Cook can therefore say that he is excited about the arrival of the new Intel Macs, but at most, they will be specification versions. There will be no launch event for any of them.

This combination of mundane updates and having to slip versions between much bigger announcements makes it less likely that there will be even more Intel Macs. What would make that certain is if the transition happened faster than Apple had promised.

Two-year promise, one-year delivery

A faster transition is also likely. Jobs promised the same, even saying it would take two years, just like Cook did. Instead, it took just over a year between its announcement and the replacement of the latest PowerPC Mac with an Intel model. Under promise and over deliver.
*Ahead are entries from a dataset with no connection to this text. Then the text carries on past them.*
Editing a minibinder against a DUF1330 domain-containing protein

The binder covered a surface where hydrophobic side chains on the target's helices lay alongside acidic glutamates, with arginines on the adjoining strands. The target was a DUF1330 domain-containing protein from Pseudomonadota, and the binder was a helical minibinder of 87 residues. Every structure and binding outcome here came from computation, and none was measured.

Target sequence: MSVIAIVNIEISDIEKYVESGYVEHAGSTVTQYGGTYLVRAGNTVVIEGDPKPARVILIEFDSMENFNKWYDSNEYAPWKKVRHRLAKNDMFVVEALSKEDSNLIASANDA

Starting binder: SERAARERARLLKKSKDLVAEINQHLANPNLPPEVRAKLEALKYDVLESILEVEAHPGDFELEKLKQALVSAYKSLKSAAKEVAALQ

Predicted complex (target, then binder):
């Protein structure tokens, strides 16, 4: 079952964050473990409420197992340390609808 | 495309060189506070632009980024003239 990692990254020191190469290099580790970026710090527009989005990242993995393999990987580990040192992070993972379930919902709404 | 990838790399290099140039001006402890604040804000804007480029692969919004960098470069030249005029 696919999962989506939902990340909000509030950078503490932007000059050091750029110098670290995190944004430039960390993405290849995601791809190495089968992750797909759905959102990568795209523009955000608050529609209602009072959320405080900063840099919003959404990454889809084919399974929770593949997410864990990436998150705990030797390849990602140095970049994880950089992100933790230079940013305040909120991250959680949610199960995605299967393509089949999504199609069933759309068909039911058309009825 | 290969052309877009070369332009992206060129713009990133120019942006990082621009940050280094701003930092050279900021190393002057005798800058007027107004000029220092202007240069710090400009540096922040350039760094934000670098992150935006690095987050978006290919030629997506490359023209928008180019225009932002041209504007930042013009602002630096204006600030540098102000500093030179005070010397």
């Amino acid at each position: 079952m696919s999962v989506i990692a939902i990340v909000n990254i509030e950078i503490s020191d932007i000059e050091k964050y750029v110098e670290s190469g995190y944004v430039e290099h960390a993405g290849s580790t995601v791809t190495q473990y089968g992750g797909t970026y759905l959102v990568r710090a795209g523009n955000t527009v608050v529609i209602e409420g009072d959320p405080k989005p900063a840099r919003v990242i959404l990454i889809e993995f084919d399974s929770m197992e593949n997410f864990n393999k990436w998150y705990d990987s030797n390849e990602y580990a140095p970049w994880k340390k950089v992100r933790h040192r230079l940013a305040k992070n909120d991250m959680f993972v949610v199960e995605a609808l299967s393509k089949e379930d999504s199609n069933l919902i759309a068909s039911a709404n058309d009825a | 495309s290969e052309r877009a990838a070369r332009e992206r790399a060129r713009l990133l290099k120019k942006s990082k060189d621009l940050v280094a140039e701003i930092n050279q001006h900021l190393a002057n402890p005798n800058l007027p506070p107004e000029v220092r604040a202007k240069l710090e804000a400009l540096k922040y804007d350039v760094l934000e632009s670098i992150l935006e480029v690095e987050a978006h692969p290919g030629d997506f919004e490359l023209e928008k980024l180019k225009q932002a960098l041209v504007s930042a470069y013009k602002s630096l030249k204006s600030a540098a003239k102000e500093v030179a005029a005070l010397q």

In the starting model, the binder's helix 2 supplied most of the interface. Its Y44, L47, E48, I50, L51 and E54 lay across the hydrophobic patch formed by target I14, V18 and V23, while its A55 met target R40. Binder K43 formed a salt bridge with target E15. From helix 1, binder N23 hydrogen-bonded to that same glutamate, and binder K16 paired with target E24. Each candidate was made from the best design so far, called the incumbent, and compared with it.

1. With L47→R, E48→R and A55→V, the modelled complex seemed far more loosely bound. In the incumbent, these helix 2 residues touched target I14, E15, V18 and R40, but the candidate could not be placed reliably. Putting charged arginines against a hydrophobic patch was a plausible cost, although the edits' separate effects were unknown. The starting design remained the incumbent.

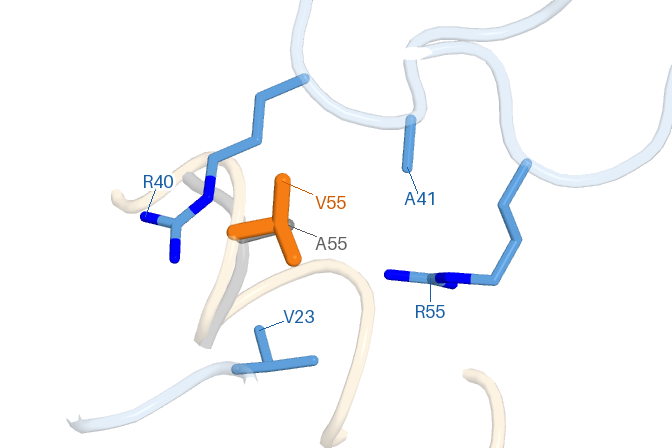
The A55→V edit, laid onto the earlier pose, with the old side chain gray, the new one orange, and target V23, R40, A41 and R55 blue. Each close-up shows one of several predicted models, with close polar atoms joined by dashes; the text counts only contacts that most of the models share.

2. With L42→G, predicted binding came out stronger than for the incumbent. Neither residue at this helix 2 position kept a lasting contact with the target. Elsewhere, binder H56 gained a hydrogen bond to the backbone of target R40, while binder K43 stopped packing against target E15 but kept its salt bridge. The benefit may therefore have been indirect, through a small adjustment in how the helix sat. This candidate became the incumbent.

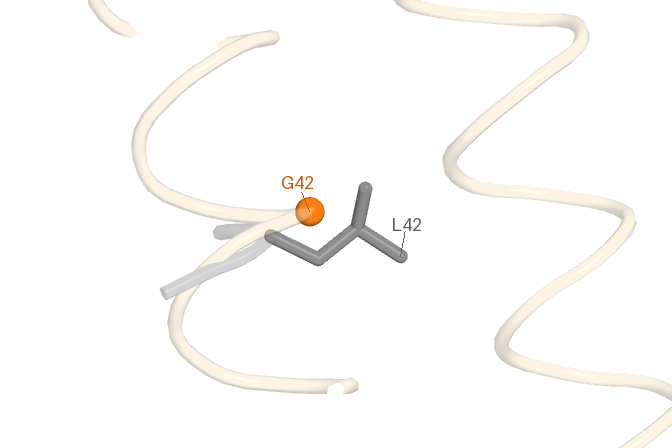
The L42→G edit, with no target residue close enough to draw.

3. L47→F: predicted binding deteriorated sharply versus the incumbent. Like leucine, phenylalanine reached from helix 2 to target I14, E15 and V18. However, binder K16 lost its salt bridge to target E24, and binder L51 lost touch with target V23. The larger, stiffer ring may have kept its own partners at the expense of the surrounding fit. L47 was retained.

Things just might have turned out a lot better, easier, and smoother than Apple had expected. Apple is more likely to ease the transition by managing expectations and making room for unforeseen issues.

Tim Cook (left) and Steve Jobs

Tim Cook (left) and Steve Jobs

Certainly part of reassuring people that their investment is so solid that they should keep buying new Macs was also to insist that there would be new Macs with the old processor. . That’s why Jobs said it, that’s why Cook said it.

The Mac Pro will likely be Apple’s last Intel Mac

The current announced timeline and the expected timing of other Apple launches would be enough to convince us that we have seen the latest Intel Mac. Except for one thing.

As fast as Apple Silicon is, it won’t beat the current Mac Pro for some time. If this period matches the two full years of the announced transition, Mac Pro users will be a little unhappy without any updates.

Mac Pro users have been quite often unhappy before, but this 2019 model seemed to show a new commitment to power users. If Apple leaves this one as long without updates as, say, the iMac Pro, it’ll be more difficult to sell the next time it promotes a Mac as being for power users.

No company can do it all, not even a $ 2 trillion Apple. So maybe Apple decided to let the Mac Pro go obsolete, maybe there are Apple Silicon Mac Pro models being tested.

This is probably the part of the transition that takes the longest, as an Apple Silicon Mac Pro needs to beat Intel’s current performance – and probably significantly. There’s also the marketing sting of telling business users that the $ 50,000 Mac Pro machine you promised was now obsolete for them.

Maybe this is really where Tim Cook means there will be new Intel-based versions. Not necessarily new machines and nothing that can compete with its Apple Silicon models. But, probably the ones who keep the current Intel Mac Pro going longer.